Required action: Excluding pictures, what does the listing below contain from the line with "Lys10→Thr leaves predicted" up to and including the line with "Lys10→Thr near target Leu42.", word for word?

Provided material:
= Beginning of Section =

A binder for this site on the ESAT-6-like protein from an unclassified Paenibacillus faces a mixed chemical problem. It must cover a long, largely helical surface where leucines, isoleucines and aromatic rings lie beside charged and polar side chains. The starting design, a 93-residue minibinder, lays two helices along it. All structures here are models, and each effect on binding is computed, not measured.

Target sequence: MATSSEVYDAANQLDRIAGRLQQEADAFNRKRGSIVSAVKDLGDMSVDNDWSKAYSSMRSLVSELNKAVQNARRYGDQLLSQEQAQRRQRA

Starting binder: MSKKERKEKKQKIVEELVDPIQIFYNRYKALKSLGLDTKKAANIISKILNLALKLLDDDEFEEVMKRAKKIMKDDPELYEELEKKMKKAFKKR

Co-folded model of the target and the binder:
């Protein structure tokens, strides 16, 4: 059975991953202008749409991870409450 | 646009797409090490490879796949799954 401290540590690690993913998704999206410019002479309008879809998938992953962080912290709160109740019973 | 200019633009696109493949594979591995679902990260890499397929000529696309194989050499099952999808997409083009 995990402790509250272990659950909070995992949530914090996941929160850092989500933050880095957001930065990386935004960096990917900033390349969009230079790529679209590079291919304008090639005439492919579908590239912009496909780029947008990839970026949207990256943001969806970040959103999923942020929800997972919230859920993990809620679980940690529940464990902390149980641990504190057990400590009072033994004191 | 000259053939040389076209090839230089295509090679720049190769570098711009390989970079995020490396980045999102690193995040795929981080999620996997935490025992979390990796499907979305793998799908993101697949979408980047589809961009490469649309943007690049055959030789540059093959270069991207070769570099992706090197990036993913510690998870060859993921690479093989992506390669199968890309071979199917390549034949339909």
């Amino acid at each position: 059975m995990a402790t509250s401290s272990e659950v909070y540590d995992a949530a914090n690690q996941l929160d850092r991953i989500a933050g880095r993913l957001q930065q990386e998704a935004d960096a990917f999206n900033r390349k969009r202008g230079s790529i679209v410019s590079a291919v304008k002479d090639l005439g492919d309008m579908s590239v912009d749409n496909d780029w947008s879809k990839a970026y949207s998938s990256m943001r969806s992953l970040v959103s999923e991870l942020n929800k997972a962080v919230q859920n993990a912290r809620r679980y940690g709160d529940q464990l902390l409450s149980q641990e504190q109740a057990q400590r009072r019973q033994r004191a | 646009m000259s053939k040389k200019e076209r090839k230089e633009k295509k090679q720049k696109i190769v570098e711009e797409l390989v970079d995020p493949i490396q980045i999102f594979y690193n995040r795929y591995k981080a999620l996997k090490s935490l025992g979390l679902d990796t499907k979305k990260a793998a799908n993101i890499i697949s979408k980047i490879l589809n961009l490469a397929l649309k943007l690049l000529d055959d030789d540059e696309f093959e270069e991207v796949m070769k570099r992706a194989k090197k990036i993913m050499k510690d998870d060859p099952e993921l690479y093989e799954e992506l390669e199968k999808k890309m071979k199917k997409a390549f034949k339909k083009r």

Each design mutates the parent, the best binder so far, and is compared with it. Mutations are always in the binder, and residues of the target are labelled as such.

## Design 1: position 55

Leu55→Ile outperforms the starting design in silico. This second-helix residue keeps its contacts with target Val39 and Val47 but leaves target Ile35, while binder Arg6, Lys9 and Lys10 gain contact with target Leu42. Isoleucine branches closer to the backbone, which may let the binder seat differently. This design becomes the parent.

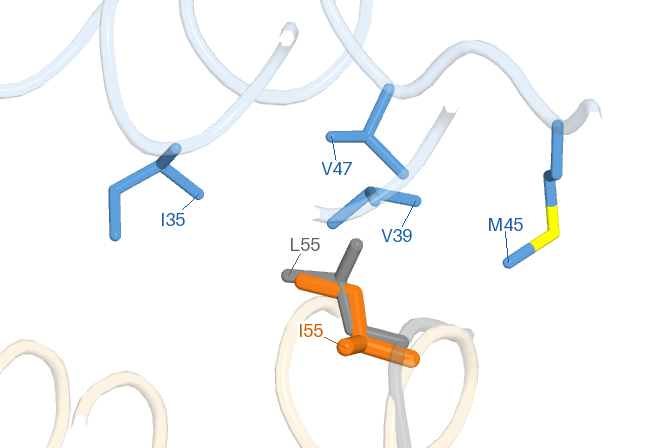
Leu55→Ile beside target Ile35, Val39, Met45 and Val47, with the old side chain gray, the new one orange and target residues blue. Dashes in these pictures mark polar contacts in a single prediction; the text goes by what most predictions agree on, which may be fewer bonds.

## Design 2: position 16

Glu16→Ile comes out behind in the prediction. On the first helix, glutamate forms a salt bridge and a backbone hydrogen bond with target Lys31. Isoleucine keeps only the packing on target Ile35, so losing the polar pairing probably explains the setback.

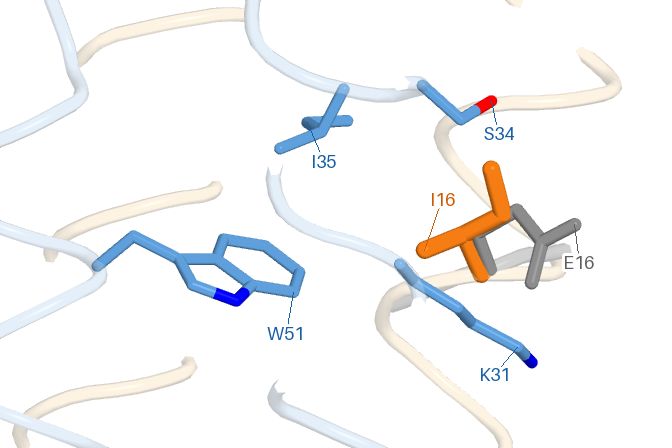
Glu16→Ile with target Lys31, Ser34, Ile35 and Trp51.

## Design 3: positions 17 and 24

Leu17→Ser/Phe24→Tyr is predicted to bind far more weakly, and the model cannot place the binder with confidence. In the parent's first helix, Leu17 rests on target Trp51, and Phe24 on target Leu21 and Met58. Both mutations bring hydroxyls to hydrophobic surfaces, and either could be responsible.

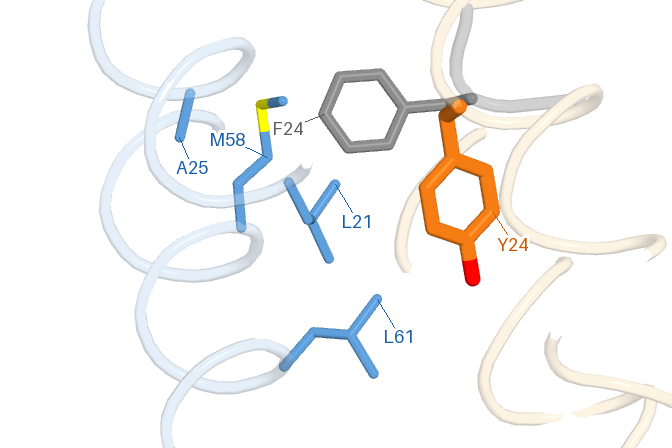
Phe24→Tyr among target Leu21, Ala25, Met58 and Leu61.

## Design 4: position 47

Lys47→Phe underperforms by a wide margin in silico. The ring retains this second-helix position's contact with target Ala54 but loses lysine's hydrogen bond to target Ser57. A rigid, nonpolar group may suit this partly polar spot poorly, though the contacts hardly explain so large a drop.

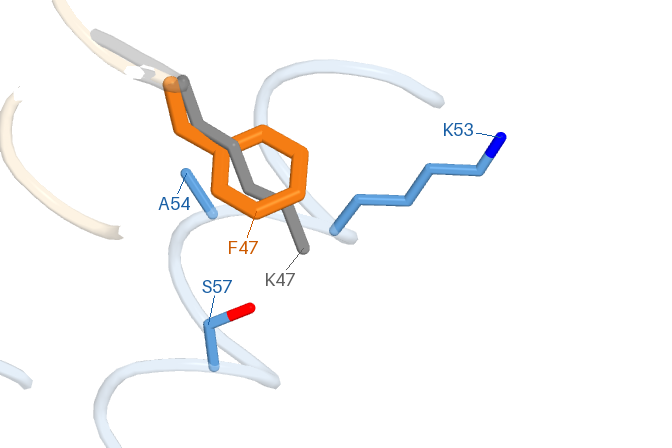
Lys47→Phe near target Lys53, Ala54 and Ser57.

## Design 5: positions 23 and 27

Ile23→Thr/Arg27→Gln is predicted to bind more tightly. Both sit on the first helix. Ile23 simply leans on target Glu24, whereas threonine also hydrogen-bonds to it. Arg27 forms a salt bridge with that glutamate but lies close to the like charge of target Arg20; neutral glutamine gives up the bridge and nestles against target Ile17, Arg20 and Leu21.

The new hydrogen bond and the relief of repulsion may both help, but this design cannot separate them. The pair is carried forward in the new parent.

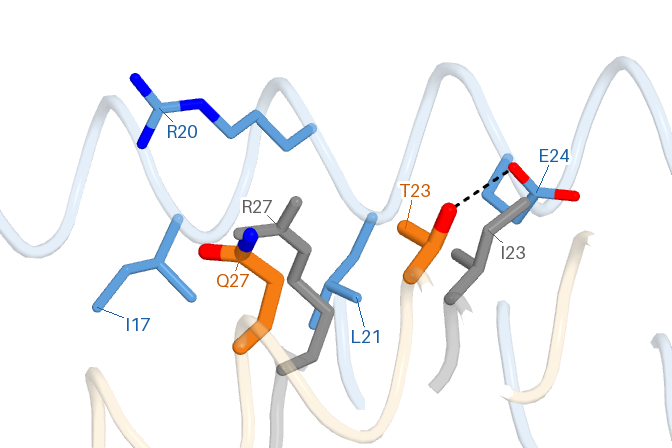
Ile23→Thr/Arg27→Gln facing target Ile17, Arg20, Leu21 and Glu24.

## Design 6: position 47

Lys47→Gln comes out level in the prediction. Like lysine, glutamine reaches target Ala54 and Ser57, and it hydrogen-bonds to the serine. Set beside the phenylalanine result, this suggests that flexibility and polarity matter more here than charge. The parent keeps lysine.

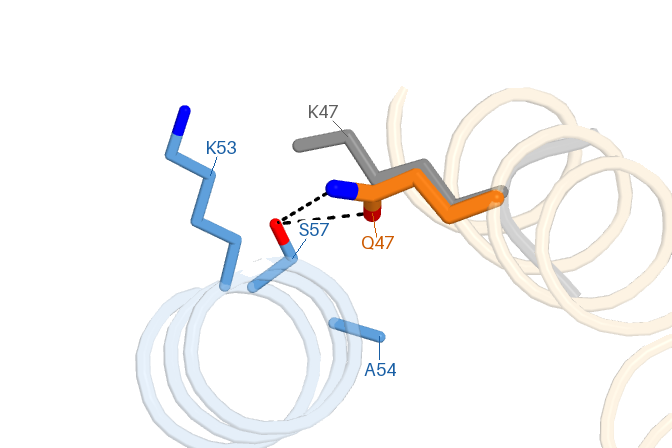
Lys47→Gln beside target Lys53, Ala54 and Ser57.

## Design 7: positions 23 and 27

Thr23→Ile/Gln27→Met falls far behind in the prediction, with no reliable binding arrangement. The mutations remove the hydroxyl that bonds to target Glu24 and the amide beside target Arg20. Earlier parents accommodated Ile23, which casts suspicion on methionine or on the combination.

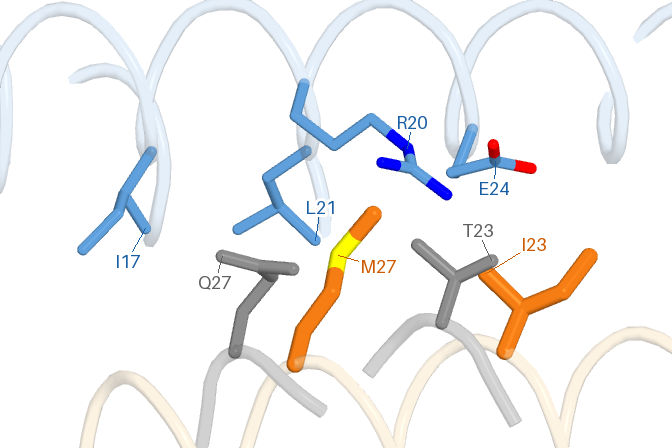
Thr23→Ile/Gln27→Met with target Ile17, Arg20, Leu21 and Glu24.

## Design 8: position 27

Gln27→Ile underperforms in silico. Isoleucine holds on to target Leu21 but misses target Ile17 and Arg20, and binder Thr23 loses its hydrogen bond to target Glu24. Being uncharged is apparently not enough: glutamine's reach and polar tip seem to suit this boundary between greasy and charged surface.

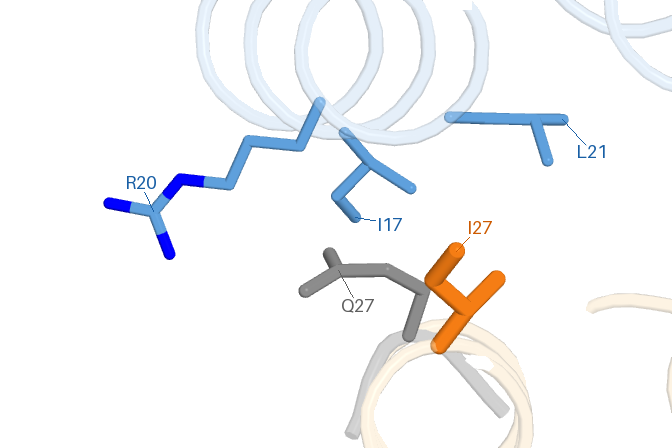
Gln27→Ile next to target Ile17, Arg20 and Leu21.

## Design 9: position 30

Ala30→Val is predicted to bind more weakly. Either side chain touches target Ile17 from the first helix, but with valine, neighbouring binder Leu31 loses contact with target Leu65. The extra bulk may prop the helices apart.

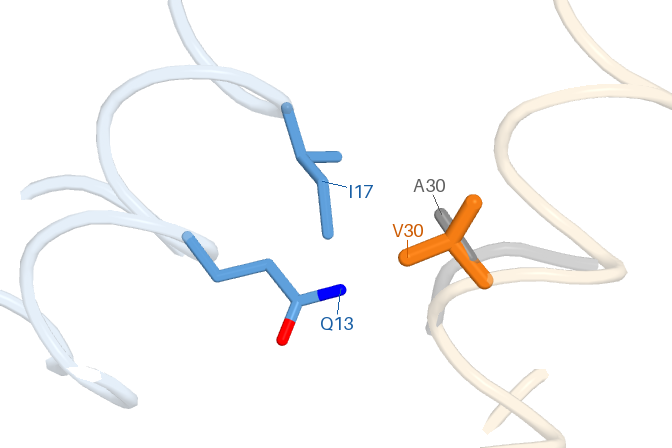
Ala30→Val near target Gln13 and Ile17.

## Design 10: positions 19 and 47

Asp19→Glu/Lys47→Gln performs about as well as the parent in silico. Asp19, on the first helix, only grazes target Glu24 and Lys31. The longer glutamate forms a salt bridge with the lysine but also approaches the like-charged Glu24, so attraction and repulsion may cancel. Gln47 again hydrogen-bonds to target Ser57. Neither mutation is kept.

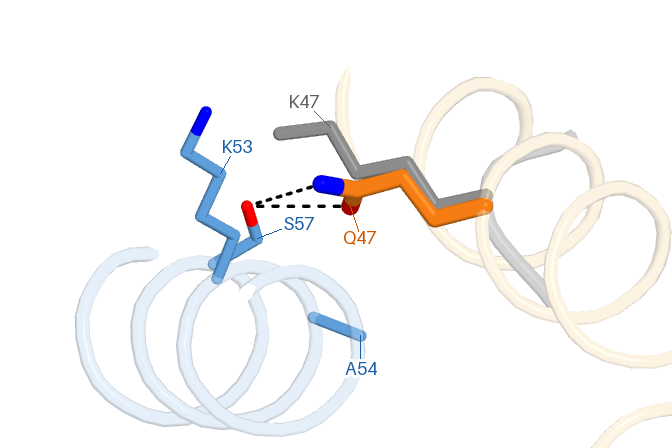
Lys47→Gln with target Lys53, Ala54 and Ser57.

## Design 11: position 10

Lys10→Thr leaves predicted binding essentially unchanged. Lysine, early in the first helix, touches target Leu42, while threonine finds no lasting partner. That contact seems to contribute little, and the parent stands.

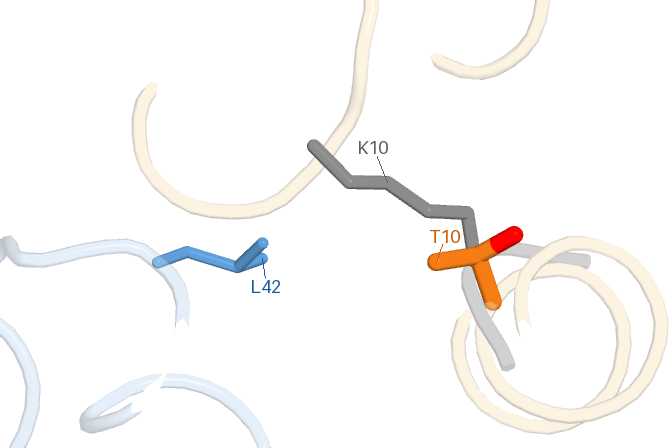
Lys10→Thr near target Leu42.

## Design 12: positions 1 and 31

= End of Section =

The answer:
Lys10→Thr leaves predicted binding essentially unchanged. Lysine, early in the first helix, touches target Leu42, while threonine finds no lasting partner. That contact seems to contribute little, and the parent stands.

Lys10→Thr near target Leu42.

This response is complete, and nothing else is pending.